仁君明君圣主_后周世宗柴荣(二)

2020-08-28 11:22:04 作者: 仁君明君圣主

宣遗诏,命梁王宗训即皇帝位,年七岁。

世宗至下蔡,渡淮,抵寿春城下,躬擐甲胄,军于紫金山南,命赵匡胤击唐先锋寨及山北一寨,皆破之,斩获三千馀级,断其甬道,由是唐兵首尾不能相救。世宗命分兵守诸寨,还下蔡。

唐朱元恃功,颇违元帅节度;陈觉与朱元有隙,屡表朱元反覆,不可将兵,唐主以杨守忠代之。杨守忠至濠州,陈觉以齐王景达之命,召朱元至濠州计事,将夺其兵。朱元闻之,愤怒,欲自杀,门下客宋垍说朱元曰:“大丈夫何往不富贵,何必为妻子死乎!”夜,朱元与朱仁裕等举寨万馀人降,裨将时厚卿不从,朱元杀之。

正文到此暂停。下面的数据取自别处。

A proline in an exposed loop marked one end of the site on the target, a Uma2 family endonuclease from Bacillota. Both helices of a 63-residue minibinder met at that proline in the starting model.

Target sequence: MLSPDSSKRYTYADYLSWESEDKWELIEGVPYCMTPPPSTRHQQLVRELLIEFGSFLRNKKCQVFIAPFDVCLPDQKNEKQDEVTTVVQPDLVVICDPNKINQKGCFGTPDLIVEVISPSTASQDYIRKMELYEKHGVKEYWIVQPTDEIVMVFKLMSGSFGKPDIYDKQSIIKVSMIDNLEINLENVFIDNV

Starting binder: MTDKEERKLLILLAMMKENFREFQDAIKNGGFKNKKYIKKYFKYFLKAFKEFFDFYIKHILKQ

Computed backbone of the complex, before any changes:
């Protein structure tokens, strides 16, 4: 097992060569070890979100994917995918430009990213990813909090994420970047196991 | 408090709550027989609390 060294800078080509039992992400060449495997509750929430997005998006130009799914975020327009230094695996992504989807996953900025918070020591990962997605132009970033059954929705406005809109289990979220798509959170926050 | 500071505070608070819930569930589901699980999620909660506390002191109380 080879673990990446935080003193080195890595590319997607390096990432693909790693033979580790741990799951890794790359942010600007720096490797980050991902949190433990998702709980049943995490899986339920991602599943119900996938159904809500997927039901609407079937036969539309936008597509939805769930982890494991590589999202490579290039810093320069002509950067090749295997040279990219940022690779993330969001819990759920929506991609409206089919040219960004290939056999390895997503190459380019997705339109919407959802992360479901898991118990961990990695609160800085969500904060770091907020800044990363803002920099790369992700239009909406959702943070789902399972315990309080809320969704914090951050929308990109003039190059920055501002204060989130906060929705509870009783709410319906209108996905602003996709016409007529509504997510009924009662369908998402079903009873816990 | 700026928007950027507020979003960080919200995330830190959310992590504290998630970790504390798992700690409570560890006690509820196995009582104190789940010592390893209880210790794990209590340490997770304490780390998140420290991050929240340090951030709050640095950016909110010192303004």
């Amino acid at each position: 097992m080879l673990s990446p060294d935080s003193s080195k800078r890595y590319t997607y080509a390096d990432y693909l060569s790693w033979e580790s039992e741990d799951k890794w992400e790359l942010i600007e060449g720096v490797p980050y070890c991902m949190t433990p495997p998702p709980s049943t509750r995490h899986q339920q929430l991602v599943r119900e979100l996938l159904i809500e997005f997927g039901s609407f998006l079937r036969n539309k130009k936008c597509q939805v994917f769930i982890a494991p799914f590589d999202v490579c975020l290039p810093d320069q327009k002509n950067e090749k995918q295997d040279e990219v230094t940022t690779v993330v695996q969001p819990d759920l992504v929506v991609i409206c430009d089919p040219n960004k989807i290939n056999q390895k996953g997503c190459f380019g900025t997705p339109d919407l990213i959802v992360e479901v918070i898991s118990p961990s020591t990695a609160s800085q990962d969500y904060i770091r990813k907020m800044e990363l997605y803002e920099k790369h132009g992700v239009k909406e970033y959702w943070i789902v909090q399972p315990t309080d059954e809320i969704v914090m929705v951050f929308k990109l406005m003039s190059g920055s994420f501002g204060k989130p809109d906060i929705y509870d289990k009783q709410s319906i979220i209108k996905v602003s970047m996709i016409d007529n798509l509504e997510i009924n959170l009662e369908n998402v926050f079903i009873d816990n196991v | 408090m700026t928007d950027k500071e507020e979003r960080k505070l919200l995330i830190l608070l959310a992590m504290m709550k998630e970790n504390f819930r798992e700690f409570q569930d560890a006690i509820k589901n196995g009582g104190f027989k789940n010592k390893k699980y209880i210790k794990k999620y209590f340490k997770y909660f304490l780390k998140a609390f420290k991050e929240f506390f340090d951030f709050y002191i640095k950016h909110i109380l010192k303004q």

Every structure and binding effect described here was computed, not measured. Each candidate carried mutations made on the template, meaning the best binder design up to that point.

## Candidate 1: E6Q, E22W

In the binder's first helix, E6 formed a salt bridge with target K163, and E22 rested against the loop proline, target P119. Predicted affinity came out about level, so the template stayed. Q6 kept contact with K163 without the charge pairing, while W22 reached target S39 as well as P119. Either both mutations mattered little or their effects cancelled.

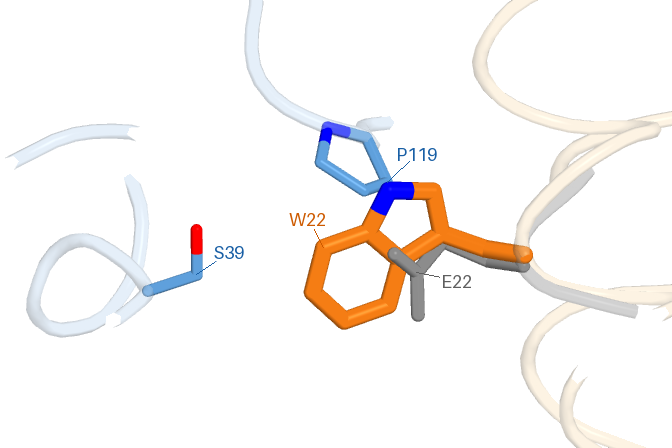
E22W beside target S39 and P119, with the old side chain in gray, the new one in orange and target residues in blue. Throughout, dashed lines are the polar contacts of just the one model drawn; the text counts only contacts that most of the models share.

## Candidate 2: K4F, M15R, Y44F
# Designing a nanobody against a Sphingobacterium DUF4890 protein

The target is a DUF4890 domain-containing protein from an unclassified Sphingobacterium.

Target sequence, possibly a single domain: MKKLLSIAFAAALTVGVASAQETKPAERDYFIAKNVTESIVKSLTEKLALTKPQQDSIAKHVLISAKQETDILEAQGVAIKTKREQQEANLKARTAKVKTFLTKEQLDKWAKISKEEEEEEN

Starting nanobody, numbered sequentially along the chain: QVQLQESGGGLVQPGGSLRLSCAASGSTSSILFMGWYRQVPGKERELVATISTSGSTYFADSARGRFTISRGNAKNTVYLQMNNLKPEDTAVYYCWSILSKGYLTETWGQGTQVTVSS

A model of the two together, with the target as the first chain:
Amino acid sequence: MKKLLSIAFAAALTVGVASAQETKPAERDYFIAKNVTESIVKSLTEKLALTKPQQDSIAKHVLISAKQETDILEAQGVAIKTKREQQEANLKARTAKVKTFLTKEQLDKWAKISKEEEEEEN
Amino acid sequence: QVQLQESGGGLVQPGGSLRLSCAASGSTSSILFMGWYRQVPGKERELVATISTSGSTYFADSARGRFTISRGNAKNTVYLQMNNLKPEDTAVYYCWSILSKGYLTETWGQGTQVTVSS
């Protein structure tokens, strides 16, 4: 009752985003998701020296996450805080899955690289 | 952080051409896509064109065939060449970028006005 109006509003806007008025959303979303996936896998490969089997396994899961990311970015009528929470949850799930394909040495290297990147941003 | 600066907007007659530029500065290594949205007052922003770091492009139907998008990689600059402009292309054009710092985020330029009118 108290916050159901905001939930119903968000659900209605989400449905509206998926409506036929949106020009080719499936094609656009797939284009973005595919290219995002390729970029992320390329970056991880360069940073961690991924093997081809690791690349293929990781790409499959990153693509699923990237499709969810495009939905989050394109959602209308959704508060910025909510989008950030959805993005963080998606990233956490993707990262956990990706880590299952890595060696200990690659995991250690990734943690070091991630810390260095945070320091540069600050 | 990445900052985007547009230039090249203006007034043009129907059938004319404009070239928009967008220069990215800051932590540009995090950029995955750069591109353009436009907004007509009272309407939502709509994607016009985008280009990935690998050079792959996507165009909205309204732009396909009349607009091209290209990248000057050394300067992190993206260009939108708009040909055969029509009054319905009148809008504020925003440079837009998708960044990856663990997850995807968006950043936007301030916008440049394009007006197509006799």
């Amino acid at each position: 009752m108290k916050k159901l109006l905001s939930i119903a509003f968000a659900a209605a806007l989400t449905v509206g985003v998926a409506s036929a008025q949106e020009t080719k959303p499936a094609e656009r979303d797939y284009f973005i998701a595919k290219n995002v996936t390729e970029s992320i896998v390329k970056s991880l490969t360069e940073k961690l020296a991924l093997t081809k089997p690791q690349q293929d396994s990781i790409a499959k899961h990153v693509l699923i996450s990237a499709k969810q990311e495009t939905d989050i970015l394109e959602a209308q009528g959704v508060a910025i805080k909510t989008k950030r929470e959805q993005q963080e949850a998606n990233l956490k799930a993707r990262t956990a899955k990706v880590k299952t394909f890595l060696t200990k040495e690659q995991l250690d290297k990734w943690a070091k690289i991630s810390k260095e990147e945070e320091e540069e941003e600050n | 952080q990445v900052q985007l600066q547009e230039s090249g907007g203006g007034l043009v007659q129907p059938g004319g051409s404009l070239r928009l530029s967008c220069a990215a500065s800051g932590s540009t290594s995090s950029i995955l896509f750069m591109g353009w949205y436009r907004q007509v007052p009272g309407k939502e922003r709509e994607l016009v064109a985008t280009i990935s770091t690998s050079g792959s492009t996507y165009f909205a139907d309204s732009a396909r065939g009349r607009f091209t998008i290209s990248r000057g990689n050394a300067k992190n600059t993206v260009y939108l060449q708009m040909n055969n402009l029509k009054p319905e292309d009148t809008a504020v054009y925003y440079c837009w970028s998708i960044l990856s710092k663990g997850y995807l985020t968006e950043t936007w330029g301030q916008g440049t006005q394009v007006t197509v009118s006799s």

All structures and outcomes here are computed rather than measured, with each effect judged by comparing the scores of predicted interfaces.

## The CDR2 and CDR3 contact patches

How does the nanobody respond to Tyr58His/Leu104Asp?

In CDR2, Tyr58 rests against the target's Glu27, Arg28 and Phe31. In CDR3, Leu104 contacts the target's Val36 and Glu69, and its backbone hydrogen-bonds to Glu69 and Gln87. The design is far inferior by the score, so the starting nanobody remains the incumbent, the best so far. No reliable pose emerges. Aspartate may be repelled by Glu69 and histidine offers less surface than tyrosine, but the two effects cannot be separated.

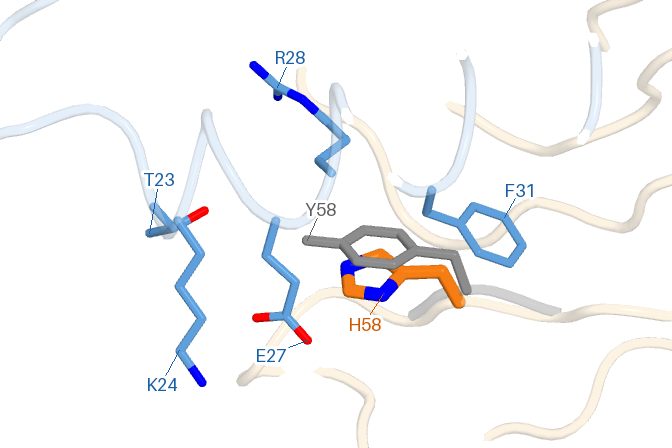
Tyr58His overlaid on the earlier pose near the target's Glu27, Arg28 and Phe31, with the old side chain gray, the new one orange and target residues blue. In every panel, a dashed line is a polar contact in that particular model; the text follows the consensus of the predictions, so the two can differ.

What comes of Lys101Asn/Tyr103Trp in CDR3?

世宗虑其余众沿流东溃,遽命赵晁将水军数千沿淮而下。世宗军于赵步,诸将击唐紫金山寨,大破之,杀获万余人,擒许文稹、边镐、杨守忠。余众果沿淮东走,世宗自赵步将骑数百循北岸追之,诸将以步骑循南岸追之,水军自中流而下,唐兵战溺死及降者殆四万人,获船舰粮仗以十万数。世宗驰至荆山洪,距赵步二百馀里,夜宿镇淮军,从官始至。刘仁赡闻援兵败,扼吭叹息,发近县丁夫数千城镇淮军,为二城,夹淮水,徙下蔡浮梁于其间,扼濠、寿应援之路。会淮水涨,唐濠州都监彭城郭廷谓以水军溯淮,欲掩不备,焚浮梁。赵匡赞觇知之,伏兵邀击,破之。

唐齐王景达及陈觉皆自濠州奔归金陵,惟陈德诚全军而还。

以淮南节度使向训为武宁节度使、淮南道行营都监,将兵戍镇淮军。

世宗自镇淮军复如下蔡,赐刘仁赡诏,使自择祸福。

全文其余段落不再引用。